Nach den Parlamentswahlen in Italien 2013, die wiederum zu unterschiedlichen Mehrheitsverhältnissen in den beiden Parlamentskammern führten, wurden Verfassungsreformen als notwendig betrachtet und intensiv diskutiert. Im Jahr 2014 legte die Regierung Renzi einen Gesetzentwurf zur Reform der Verfassung vor, vor allem in der Absicht, den Senat zu einer nicht mehr direkt gewählten Vertretung der Regionen und Gemeinden zu machen. Etliche Verfassungsrechtler kritisierten das Reformvorhaben der Regierung Renzi und unterbreiteten alternative Reformvorschläge,[3] andere Verfassungsrechtsexperten unterstützten das Reformvorhaben ausdrücklich.[4]

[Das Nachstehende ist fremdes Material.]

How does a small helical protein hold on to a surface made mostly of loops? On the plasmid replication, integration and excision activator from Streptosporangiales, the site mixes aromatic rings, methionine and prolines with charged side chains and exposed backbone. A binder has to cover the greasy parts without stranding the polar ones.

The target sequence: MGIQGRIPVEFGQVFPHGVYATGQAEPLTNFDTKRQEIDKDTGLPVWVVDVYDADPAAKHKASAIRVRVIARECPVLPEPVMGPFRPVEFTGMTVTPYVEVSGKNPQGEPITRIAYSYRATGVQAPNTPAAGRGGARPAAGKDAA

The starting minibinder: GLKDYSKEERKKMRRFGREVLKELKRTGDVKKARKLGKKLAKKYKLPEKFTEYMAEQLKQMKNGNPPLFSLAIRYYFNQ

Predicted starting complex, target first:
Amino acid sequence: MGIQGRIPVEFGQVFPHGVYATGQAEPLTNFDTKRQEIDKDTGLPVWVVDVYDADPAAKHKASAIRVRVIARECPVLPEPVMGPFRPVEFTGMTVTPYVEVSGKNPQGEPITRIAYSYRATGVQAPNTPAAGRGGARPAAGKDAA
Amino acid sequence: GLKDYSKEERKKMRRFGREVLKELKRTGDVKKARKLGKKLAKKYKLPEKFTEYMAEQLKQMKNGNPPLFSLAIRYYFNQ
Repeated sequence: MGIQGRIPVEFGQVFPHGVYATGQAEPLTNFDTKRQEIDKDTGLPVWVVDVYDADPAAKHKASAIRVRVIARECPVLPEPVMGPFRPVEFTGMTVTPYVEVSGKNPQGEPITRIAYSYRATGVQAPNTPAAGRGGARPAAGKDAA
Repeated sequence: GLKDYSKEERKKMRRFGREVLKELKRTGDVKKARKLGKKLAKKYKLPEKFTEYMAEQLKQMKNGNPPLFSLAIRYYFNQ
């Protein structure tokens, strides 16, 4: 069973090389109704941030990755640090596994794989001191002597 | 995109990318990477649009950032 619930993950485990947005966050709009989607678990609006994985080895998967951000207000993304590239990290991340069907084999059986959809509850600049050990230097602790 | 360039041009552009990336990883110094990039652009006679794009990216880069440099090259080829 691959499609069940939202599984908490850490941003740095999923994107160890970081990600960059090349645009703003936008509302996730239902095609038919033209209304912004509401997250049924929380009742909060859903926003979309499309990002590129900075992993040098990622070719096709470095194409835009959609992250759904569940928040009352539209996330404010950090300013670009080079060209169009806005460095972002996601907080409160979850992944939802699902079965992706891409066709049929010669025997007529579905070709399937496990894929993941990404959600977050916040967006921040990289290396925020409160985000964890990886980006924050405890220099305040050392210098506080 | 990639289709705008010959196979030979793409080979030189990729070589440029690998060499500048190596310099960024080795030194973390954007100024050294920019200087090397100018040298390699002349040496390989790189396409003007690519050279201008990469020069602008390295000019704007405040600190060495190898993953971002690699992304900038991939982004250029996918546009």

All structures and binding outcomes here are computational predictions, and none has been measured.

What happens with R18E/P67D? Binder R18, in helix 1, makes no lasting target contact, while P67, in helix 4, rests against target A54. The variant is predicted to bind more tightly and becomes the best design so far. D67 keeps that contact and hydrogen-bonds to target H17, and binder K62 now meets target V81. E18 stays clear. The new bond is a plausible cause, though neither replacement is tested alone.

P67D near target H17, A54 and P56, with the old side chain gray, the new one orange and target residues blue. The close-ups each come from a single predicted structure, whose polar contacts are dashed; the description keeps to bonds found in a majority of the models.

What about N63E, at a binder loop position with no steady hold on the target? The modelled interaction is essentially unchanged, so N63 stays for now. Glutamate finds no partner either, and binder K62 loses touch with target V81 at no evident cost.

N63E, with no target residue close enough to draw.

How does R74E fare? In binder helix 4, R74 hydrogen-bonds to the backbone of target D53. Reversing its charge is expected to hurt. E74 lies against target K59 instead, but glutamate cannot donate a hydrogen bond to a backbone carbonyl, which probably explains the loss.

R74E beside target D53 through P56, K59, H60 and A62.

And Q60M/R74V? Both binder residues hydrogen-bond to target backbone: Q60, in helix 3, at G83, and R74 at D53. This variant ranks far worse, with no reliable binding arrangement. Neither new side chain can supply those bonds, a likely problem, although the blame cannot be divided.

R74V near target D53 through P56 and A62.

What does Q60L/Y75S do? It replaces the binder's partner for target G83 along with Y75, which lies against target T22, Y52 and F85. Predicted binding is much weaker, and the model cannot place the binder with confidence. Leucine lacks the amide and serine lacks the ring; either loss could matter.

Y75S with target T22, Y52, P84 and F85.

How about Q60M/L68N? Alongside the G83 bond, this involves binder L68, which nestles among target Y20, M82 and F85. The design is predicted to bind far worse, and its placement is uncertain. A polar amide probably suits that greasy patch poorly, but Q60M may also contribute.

Am 13. Oktober 2015 stimmte der Senat der von Matteo Renzi und seiner Ministerin Maria Elena Boschi initiierten Verfassungsreform zu,[5] am 11. Januar 2016 auch die Abgeordnetenkammer.[6] Der Senat bestätigte sein Votum am 20. Januar 2016, die Abgeordnetenkammer am 12. April 2016.[7] Da die beiden Parlamentskammern die Reform nur mit absoluter und nicht mit einer Zweidrittelmehrheit billigten, wurde gemäß Artikel 138 der Verfassung ein Referendum erforderlich, das am 4. Dezember 2016 stattfand.[8][9]
Abstimmungsfrage
Die Frage, über die beim Referendum mit Ja oder Nein abgestimmt wurde, lautete:[10]
Approvate il testo della legge costituzionale concernente “Disposizioni per il superamento del bicameralismo paritario, la riduzione del numero dei parlamentari, il contenimento dei costi di funzionamento delle istituzioni, la soppressione del CNEL e la revisione del titolo V della parte II della Costituzione” approvato dal Parlamento e pubblicato nella Gazzetta Ufficiale n. 88 del 15 aprile 2016?
Im Südtirol wurde die Fragestellung wie folgt auf Deutsch gestellt:
Sind Sie für die Genehmigung des Verfassungsgesetzes betreffend „Bestimmungen zur Überwindung des paritätischen Zweikammersystems, Reduzierung der Zahl der Abgeordneten, Eindämmung der Kosten für das Funktionieren der Institutionen, Abschaffung des CNEL und Überarbeitung des 5. Titels des 2. Teils der Verfassung“, das vom Parlament genehmigt und im Gesetzesanzeiger der Republik Nr. 88 vom 15. April 2016 kundgemacht wurde?[11]
Im Gegensatz zum bestehenden Senat mit seinen 315 direkt gewählten Mitgliedern und den Senatoren auf Lebenszeit besteht der reformierte Senat aus 95 Senatoren, die die „territorialen Institutionen“ vertreten, und aus bis zu fünf Senatoren, die der Staatspräsident für besondere Verdienste für eine einmalige Periode von sieben Jahren ernennen kann. Die Staatspräsidenten werden am Ende ihrer Amtszeit weiterhin Senatoren auf Lebenszeit. Die derzeitigen Senatoren auf Lebenszeit behalten ihre Senatssitze.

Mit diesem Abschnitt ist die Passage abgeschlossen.